From: Mike Dunn
Subject: Splitting strings
Date: 
Message-ID: <3508777F.D057472B@mindlink.bc.ca>
I'm a student with a minor problem and I'm looking for help.
(I'm *not* some kid whose trying to get out of homework).

I'm doing a project (robot simulation) in Allegro CL where I need to
split '(rotate-10,9) into '(rotate -10 9).  In other words, I'm trying
to split one object into two using markers in the object name.

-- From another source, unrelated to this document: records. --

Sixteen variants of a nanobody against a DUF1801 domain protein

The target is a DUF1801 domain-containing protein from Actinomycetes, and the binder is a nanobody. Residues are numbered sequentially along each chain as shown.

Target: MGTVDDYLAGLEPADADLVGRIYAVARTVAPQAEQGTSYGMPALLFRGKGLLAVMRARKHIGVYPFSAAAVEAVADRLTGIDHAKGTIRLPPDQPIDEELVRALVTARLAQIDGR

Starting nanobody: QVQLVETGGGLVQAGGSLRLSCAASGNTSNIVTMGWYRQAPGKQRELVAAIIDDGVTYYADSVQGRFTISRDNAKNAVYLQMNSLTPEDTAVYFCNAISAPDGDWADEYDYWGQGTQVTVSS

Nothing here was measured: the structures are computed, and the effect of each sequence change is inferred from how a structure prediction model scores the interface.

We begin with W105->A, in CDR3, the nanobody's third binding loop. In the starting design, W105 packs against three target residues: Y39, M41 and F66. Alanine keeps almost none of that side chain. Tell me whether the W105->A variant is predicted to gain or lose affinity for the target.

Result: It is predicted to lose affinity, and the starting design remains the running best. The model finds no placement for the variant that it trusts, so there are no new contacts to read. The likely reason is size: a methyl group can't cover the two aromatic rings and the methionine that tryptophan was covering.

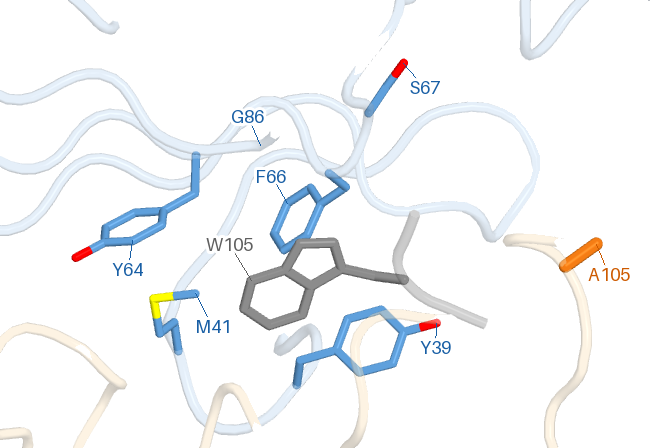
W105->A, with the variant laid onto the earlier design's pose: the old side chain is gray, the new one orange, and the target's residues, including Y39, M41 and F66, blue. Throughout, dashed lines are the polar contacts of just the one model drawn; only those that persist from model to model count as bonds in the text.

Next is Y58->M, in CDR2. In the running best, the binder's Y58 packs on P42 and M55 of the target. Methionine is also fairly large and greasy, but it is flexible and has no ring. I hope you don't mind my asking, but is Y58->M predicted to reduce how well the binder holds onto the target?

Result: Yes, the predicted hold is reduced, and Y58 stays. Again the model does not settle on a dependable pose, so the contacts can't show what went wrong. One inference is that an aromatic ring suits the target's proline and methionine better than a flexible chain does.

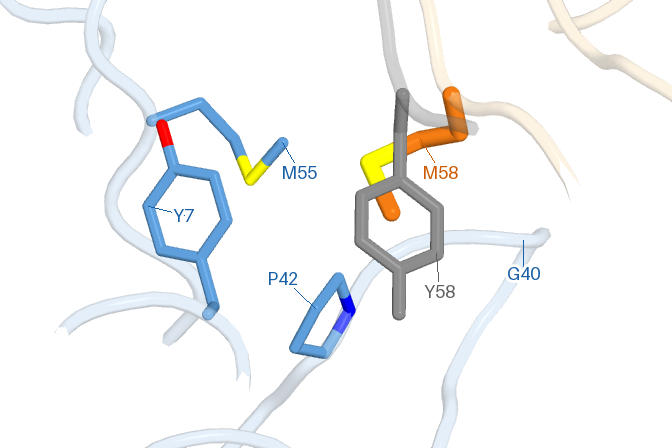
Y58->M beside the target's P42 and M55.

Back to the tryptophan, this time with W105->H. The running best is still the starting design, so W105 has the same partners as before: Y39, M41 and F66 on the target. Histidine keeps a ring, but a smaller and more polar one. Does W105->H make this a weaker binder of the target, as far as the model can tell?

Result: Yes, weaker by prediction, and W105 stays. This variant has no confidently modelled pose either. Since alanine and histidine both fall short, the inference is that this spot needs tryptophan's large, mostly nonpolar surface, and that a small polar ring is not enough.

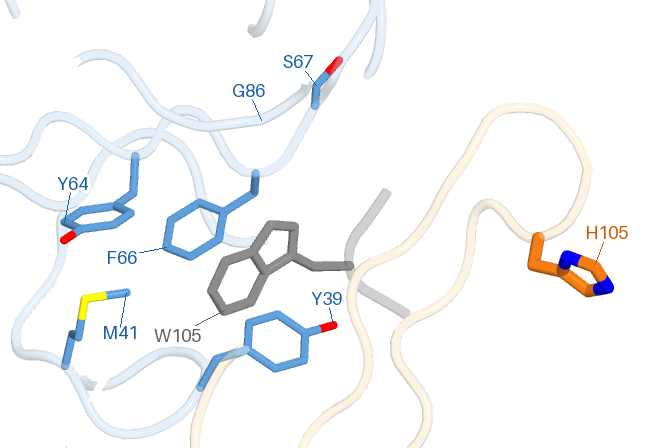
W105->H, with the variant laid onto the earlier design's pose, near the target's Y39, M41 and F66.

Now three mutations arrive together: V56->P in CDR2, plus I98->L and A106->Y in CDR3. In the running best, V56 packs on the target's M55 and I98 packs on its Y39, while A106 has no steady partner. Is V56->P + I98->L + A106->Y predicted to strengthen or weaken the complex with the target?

I'm exploring converting the object into string, then iteratively
checking each letter to see if it is a place to be split.  The problem
is what to do once I've found it.  I can't seem to find an insert
charactor function (I'd insert a space, then convert it back to an
object).  Right now I'm think about creating a new string as I read
through the old string, then saving it and starting another new string
when I find a marker for a new word, but it seems there must be an
easier way.

FYI, the information is BASIC code read out of a text file using "read",
which converts the next section of text into an object, stopping at
whitespace.  An alternate solution would be to get read to stop at other
things (a -, number, or a comma), but I'm not sure how to do this
either.

Any help you can give me would be appreciated.
From: Rob Warnock
Subject: Re: Splitting strings
Date: 
Message-ID: <6eaa3s$2b9ui@fido.asd.sgi.com>
Mike Dunn  <·········@mindlink.bc.ca> wrote:
+---------------
| FYI, the information is BASIC code read out of a text file using "read",
| which converts the next section of text into an object, stopping at
| whitespace.  An alternate solution would be to get read to stop at other
| things (a -, number, or a comma), but I'm not sure how to do this either.
+---------------

I'd suggest reading the original BASIC file as "lines" (strings) and
doing the first-pass lexical parsing yourself (yes, with an ad-hoc lexer),
then perhaps calling "read-from-string" to intern the Lisp data once
you've found the lexical boundaries of the tokens. IMHO, it's a lot
easier than trying to second-guess Lisp's "read" (and it's also easier
to handle the inevitable error cases)...

That's what I did when writing an assembler in Scheme [don't ask], and
the lexer wasn't very big, just a few dozen lines of code.